# TASK BRIEF
Leave out all images and set down the records exactly as given.

# DATA SHOWN
* * *

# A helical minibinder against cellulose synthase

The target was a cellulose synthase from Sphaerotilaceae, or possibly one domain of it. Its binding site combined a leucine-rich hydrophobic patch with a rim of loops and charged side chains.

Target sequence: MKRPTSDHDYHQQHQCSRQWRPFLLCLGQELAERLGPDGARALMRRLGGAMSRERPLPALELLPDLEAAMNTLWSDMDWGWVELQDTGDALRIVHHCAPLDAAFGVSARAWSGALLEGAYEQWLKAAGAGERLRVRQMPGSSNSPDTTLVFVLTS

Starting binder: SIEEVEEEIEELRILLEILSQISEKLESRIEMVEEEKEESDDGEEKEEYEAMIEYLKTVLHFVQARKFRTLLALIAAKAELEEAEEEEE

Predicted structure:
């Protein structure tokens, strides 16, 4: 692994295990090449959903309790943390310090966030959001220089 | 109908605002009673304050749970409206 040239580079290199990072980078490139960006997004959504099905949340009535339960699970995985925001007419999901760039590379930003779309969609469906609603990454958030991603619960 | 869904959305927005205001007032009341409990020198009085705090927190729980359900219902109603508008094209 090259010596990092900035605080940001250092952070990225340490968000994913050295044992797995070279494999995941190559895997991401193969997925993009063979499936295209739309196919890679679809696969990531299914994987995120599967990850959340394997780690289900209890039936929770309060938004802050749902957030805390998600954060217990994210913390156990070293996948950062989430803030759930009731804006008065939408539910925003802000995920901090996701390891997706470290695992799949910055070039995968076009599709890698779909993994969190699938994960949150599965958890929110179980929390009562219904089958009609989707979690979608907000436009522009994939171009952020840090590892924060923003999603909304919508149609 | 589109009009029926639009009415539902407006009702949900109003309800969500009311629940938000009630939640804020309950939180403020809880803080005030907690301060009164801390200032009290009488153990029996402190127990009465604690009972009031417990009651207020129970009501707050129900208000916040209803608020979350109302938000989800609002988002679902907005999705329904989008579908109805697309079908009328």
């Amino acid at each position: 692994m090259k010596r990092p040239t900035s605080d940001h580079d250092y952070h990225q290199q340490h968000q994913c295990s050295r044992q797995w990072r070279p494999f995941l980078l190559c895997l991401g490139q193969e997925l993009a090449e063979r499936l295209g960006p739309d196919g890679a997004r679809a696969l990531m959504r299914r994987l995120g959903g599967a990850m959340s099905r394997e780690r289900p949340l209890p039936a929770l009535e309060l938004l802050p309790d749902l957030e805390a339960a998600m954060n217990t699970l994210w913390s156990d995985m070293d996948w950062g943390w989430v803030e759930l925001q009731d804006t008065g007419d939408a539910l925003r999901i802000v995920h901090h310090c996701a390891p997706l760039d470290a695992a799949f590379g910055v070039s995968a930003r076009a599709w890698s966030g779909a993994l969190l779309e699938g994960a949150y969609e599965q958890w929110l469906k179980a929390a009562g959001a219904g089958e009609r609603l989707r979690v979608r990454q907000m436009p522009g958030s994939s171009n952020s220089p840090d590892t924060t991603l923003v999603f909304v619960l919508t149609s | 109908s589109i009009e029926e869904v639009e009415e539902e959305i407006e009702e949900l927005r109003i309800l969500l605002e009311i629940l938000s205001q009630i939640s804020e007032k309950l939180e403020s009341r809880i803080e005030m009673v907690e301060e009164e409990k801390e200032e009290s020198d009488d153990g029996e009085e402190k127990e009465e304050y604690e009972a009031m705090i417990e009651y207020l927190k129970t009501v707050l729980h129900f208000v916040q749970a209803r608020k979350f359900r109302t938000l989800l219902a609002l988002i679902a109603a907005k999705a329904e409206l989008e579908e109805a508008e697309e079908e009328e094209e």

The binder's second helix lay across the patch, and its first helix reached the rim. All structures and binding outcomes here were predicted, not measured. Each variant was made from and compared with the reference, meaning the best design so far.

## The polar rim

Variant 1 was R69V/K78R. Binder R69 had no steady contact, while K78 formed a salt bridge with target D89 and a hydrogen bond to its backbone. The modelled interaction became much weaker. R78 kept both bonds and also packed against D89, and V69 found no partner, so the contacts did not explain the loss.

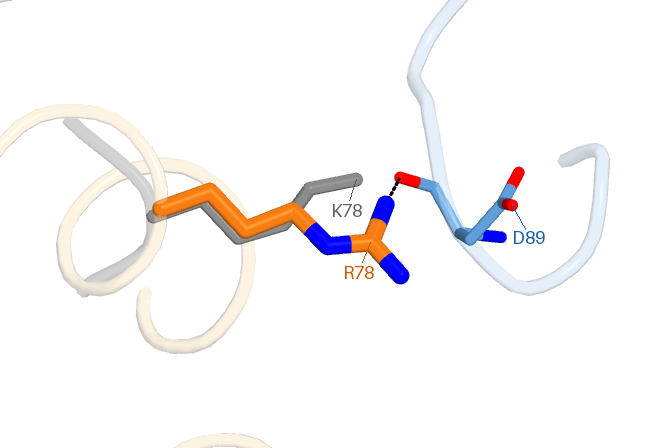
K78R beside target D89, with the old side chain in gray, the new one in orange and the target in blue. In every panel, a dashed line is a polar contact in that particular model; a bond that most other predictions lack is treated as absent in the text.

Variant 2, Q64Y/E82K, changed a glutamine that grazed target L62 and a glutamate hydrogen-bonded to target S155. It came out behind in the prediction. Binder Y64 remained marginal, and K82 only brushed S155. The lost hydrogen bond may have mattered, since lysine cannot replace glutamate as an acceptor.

* * *

# EXERCISE OUTPUT
# A helical minibinder against cellulose synthase

The target was a cellulose synthase from Sphaerotilaceae, or possibly one domain of it. Its binding site combined a leucine-rich hydrophobic patch with a rim of loops and charged side chains.

Target sequence: MKRPTSDHDYHQQHQCSRQWRPFLLCLGQELAERLGPDGARALMRRLGGAMSRERPLPALELLPDLEAAMNTLWSDMDWGWVELQDTGDALRIVHHCAPLDAAFGVSARAWSGALLEGAYEQWLKAAGAGERLRVRQMPGSSNSPDTTLVFVLTS

Starting binder: SIEEVEEEIEELRILLEILSQISEKLESRIEMVEEEKEESDDGEEKEEYEAMIEYLKTVLHFVQARKFRTLLALIAAKAELEEAEEEEE

Predicted structure:
């Protein structure tokens, strides 16, 4: 692994295990090449959903309790943390310090966030959001220089 | 109908605002009673304050749970409206 040239580079290199990072980078490139960006997004959504099905949340009535339960699970995985925001007419999901760039590379930003779309969609469906609603990454958030991603619960 | 869904959305927005205001007032009341409990020198009085705090927190729980359900219902109603508008094209 090259010596990092900035605080940001250092952070990225340490968000994913050295044992797995070279494999995941190559895997991401193969997925993009063979499936295209739309196919890679679809696969990531299914994987995120599967990850959340394997780690289900209890039936929770309060938004802050749902957030805390998600954060217990994210913390156990070293996948950062989430803030759930009731804006008065939408539910925003802000995920901090996701390891997706470290695992799949910055070039995968076009599709890698779909993994969190699938994960949150599965958890929110179980929390009562219904089958009609989707979690979608907000436009522009994939171009952020840090590892924060923003999603909304919508149609 | 589109009009029926639009009415539902407006009702949900109003309800969500009311629940938000009630939640804020309950939180403020809880803080005030907690301060009164801390200032009290009488153990029996402190127990009465604690009972009031417990009651207020129970009501707050129900208000916040209803608020979350109302938000989800609002988002679902907005999705329904989008579908109805697309079908009328």
């Amino acid at each position: 692994m090259k010596r990092p040239t900035s605080d940001h580079d250092y952070h990225q290199q340490h968000q994913c295990s050295r044992q797995w990072r070279p494999f995941l980078l190559c895997l991401g490139q193969e997925l993009a090449e063979r499936l295209g960006p739309d196919g890679a997004r679809a696969l990531m959504r299914r994987l995120g959903g599967a990850m959340s099905r394997e780690r289900p949340l209890p039936a929770l009535e309060l938004l802050p309790d749902l957030e805390a339960a998600m954060n217990t699970l994210w913390s156990d995985m070293d996948w950062g943390w989430v803030e759930l925001q009731d804006t008065g007419d939408a539910l925003r999901i802000v995920h901090h310090c996701a390891p997706l760039d470290a695992a799949f590379g910055v070039s995968a930003r076009a599709w890698s966030g779909a993994l969190l779309e699938g994960a949150y969609e599965q958890w929110l469906k179980a929390a009562g959001a219904g089958e009609r609603l989707r979690v979608r990454q907000m436009p522009g958030s994939s171009n952020s220089p840090d590892t924060t991603l923003v999603f909304v619960l919508t149609s | 109908s589109i009009e029926e869904v639009e009415e539902e959305i407006e009702e949900l927005r109003i309800l969500l605002e009311i629940l938000s205001q009630i939640s804020e007032k309950l939180e403020s009341r809880i803080e005030m009673v907690e301060e009164e409990k801390e200032e009290s020198d009488d153990g029996e009085e402190k127990e009465e304050y604690e009972a009031m705090i417990e009651y207020l927190k129970t009501v707050l729980h129900f208000v916040q749970a209803r608020k979350f359900r109302t938000l989800l219902a609002l988002i679902a109603a907005k999705a329904e409206l989008e579908e109805a508008e697309e079908e009328e094209e």

The binder's second helix lay across the patch, and its first helix reached the rim. All structures and binding outcomes here were predicted, not measured. Each variant was made from and compared with the reference, meaning the best design so far.

## The polar rim

Variant 1 was R69V/K78R. Binder R69 had no steady contact, while K78 formed a salt bridge with target D89 and a hydrogen bond to its backbone. The modelled interaction became much weaker. R78 kept both bonds and also packed against D89, and V69 found no partner, so the contacts did not explain the loss.

K78R beside target D89, with the old side chain in gray, the new one in orange and the target in blue. In every panel, a dashed line is a polar contact in that particular model; a bond that most other predictions lack is treated as absent in the text.

Variant 2, Q64Y/E82K, changed a glutamine that grazed target L62 and a glutamate hydrogen-bonded to target S155. It came out behind in the prediction. Binder Y64 remained marginal, and K82 only brushed S155. The lost hydrogen bond may have mattered, since lysine cannot replace glutamate as an acceptor.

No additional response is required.